Palm Pilot is a band composed of LaGuardia’s Aiden Berglund, Rain Johannes, and Laszlo Horvath, as well as Eleanor Roosevelt High School’s Charles Michie. They just released an eponymous album, ‘Palm Pilot’. As a “puzzle-pop” band, this group derives influences from modern and contemporary art, math, shapes, and social issues. Together, they combine splashes of color and sound to create a “sonic equivalent of biting into Gushers candy.”

 

How did the idea for a band come about? How long did it take to really start?
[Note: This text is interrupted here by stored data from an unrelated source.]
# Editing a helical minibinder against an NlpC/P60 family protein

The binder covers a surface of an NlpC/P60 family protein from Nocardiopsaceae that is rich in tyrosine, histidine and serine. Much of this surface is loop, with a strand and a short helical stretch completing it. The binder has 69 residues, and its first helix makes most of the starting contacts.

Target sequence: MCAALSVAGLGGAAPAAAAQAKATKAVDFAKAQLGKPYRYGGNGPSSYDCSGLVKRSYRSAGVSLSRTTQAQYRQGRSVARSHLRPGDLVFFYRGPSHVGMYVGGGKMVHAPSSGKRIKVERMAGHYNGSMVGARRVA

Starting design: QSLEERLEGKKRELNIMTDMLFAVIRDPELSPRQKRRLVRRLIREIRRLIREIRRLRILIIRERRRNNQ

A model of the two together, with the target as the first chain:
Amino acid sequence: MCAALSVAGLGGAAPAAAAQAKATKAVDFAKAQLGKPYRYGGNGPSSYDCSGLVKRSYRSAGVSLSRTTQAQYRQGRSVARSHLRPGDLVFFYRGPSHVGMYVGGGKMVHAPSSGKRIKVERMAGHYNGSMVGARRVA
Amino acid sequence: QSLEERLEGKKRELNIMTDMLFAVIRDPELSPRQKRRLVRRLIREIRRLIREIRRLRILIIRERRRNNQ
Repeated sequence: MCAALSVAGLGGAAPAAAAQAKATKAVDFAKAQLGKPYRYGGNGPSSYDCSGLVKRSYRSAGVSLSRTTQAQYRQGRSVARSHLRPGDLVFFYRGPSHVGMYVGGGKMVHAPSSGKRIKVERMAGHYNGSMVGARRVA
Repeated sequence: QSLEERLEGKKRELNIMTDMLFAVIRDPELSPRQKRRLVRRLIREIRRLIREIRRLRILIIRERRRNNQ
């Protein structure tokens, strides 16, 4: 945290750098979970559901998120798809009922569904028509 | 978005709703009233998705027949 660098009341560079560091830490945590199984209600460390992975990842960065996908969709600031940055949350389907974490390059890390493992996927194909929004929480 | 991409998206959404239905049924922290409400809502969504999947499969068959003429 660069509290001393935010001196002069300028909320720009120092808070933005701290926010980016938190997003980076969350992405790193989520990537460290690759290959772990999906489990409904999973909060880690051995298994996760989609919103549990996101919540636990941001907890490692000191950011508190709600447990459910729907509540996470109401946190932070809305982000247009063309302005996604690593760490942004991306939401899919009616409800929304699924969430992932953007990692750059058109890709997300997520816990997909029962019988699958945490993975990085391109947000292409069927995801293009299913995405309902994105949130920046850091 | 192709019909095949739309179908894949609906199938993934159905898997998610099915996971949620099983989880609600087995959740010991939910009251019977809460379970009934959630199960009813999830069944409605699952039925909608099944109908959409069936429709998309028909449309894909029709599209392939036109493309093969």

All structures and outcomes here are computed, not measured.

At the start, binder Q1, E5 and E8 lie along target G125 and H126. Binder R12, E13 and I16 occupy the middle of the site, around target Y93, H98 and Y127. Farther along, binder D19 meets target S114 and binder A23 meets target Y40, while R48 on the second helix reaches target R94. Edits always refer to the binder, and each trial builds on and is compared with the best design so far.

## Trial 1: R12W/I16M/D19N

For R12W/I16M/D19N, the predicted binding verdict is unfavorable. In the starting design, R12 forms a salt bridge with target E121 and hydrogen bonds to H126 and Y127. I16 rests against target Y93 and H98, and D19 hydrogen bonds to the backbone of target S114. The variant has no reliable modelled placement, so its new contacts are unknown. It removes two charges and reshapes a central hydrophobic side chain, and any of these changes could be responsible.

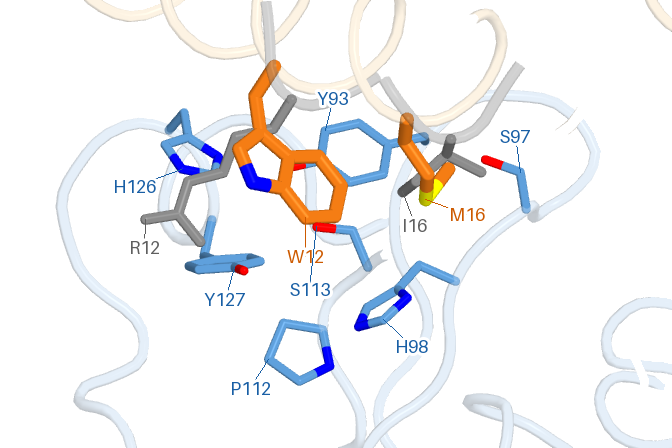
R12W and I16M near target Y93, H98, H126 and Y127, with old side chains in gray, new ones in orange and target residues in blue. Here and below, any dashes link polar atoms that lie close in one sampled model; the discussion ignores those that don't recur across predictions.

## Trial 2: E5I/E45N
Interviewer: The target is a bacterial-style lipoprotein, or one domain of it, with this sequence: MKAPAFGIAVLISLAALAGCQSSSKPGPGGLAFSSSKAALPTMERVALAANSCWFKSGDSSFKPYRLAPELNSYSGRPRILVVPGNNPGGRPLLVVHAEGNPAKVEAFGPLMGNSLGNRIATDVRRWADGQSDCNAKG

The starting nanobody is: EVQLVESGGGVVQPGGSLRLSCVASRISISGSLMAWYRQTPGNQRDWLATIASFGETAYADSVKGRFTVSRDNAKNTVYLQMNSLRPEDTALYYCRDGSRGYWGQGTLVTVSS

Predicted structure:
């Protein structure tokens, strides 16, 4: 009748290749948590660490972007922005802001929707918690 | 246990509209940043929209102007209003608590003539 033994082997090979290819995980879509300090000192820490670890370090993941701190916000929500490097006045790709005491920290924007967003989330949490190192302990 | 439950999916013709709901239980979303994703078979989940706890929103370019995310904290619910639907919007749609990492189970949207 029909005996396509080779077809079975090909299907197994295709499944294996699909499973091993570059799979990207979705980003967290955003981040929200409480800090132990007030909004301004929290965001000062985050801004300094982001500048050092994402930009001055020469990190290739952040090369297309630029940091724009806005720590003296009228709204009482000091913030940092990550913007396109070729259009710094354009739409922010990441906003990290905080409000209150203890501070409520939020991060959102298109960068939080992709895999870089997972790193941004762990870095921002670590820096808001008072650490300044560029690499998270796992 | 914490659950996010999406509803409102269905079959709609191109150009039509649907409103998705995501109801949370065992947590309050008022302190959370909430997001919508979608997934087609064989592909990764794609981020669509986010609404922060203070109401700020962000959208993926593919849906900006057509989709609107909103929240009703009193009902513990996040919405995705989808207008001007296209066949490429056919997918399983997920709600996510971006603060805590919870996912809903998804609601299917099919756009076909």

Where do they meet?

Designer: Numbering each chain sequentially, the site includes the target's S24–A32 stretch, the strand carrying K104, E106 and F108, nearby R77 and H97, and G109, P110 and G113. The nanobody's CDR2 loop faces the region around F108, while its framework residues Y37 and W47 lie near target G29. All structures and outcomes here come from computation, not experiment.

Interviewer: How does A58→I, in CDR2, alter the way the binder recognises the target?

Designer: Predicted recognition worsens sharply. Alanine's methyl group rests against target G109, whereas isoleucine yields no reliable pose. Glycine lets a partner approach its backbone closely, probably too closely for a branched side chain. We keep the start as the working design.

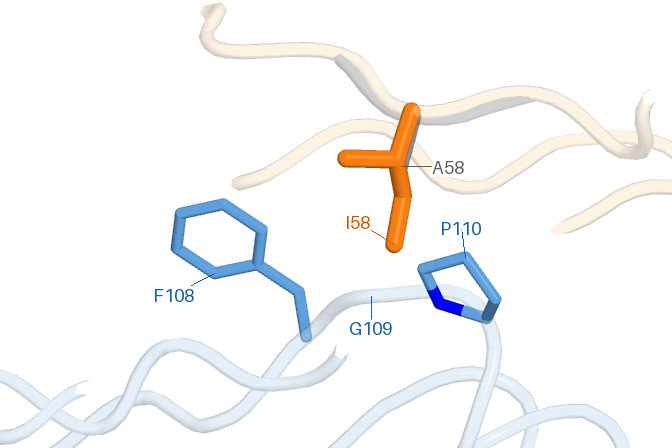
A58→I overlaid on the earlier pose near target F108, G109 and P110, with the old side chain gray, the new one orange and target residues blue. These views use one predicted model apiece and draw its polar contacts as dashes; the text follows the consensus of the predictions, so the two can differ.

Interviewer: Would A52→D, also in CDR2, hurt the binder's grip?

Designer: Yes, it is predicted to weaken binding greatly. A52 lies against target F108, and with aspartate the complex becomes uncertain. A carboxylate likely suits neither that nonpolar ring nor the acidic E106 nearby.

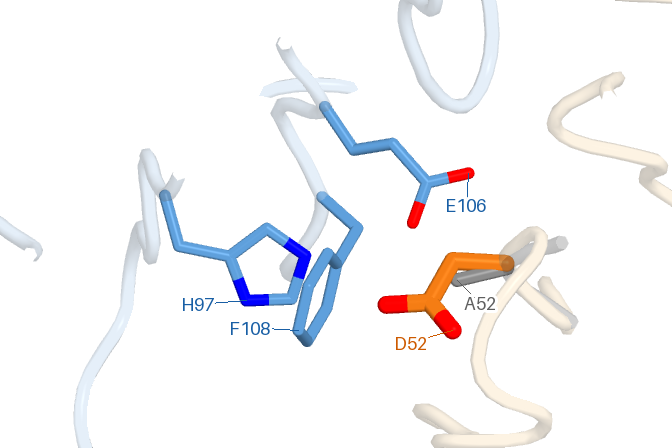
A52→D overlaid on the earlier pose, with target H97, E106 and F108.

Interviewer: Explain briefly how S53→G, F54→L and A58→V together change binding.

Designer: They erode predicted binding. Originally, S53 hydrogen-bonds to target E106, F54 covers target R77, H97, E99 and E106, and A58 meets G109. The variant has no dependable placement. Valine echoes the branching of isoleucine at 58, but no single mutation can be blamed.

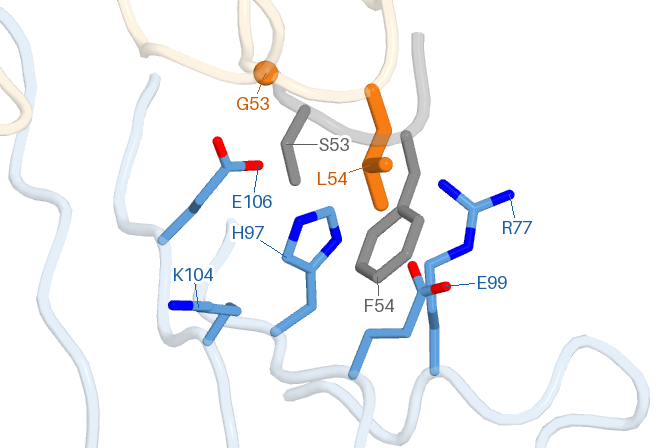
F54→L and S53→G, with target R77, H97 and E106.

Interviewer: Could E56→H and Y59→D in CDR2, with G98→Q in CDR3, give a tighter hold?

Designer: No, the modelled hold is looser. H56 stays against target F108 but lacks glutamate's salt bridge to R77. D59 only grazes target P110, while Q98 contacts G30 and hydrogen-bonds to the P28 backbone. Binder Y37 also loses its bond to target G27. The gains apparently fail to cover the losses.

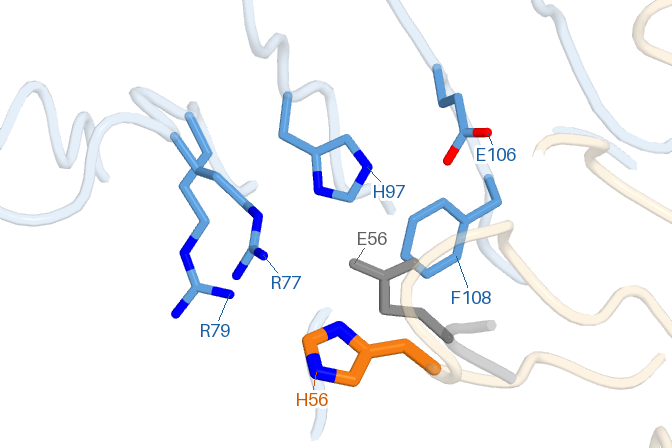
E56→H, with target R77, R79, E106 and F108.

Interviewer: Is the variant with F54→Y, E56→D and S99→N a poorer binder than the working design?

Aiden, about Charles: “We used to be in a punk band together, called Atomiclock, but then I started making more melodic music because I was in New Music Ensemble at LaGuardia High School, which Rain later joined. I was writing these songs that were very much inspired by modern art, color, geometric shapes, and so I evolved the band along with my new interests in music (like Flaming Lips, Deerhoof, and Tame Impala) and I wanted to do more stuff like that. So that’s what I shaped this band around. My biggest picture for this band was experimental music, but at first we needed to write songs to play at shows that weren’t experimental. So then I got into the habit of just writing ‘songs’ that just had experimental parts, and we’re now trying to deviate from that more.”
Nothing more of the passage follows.